Top of Material provided

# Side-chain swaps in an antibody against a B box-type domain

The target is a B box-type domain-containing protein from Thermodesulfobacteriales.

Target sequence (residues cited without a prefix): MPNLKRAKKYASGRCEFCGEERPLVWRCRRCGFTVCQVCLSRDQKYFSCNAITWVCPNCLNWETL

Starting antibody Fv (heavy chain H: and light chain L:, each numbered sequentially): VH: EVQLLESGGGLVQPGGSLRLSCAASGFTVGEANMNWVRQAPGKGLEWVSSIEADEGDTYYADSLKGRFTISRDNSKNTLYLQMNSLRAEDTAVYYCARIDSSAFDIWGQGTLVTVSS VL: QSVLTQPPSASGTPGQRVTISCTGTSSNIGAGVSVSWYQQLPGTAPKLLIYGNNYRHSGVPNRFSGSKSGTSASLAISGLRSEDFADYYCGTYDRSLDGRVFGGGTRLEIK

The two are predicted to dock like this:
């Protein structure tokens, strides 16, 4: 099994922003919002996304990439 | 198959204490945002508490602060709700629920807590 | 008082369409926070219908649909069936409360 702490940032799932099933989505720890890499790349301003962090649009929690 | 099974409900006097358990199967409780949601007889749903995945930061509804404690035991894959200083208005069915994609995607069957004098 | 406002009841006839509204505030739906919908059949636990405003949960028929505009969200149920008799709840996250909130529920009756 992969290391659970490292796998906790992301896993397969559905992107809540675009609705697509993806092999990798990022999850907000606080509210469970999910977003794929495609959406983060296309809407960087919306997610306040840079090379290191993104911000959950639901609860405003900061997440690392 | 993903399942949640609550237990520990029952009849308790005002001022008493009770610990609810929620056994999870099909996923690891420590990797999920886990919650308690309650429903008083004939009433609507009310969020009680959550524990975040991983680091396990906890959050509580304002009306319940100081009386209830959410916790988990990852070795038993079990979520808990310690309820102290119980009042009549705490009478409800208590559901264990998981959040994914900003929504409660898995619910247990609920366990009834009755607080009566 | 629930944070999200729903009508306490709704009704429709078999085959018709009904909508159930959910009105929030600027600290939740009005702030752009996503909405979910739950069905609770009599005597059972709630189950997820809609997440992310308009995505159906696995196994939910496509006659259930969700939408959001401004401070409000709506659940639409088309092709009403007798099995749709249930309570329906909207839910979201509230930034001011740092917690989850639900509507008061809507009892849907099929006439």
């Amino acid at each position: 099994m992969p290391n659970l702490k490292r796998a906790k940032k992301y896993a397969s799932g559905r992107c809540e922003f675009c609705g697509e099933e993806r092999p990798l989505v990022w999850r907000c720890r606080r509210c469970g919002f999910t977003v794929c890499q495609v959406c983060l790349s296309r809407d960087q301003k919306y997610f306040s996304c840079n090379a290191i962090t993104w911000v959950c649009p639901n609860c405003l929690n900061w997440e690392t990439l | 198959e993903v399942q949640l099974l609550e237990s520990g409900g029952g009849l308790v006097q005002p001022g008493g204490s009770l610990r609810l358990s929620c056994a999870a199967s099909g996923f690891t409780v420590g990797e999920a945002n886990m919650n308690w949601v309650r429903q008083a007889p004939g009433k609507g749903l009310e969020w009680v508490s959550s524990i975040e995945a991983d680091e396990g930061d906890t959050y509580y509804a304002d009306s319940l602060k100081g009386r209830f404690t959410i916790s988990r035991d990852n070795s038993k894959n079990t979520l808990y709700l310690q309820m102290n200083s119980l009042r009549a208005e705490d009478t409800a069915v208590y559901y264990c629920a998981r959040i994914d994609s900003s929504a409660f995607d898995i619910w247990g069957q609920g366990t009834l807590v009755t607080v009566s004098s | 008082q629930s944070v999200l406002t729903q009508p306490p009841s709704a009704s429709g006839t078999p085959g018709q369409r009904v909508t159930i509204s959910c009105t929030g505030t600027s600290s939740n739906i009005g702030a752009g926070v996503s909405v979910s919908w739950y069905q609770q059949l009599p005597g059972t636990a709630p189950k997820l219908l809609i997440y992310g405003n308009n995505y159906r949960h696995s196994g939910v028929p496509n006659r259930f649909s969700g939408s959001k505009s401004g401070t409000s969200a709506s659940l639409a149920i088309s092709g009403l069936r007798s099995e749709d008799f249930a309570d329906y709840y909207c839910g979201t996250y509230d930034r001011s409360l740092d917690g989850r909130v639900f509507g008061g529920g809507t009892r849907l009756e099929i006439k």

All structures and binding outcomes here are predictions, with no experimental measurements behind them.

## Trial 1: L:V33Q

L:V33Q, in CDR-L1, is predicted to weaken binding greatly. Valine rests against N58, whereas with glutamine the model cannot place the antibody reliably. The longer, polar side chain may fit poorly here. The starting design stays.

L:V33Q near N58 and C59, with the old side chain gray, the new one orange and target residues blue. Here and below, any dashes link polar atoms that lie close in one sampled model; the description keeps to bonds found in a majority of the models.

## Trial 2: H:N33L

Bottom of Material provided

Where the data above reaches the line holding "L:V33Q, in CDR-L1, is", begin printing, and stop after the line holding "L:V33Q near N58". Each line must be reproduced exactly, with nothing else added.

L:V33Q, in CDR-L1, is predicted to weaken binding greatly. Valine rests against N58, whereas with glutamine the model cannot place the antibody reliably. The longer, polar side chain may fit poorly here. The starting design stays.

L:V33Q near N58 and C59, with the old side chain gray, the new one orange and target residues blue. Here and below, any dashes link polar atoms that lie close in one sampled model; the description keeps to bonds found in a majority of the models.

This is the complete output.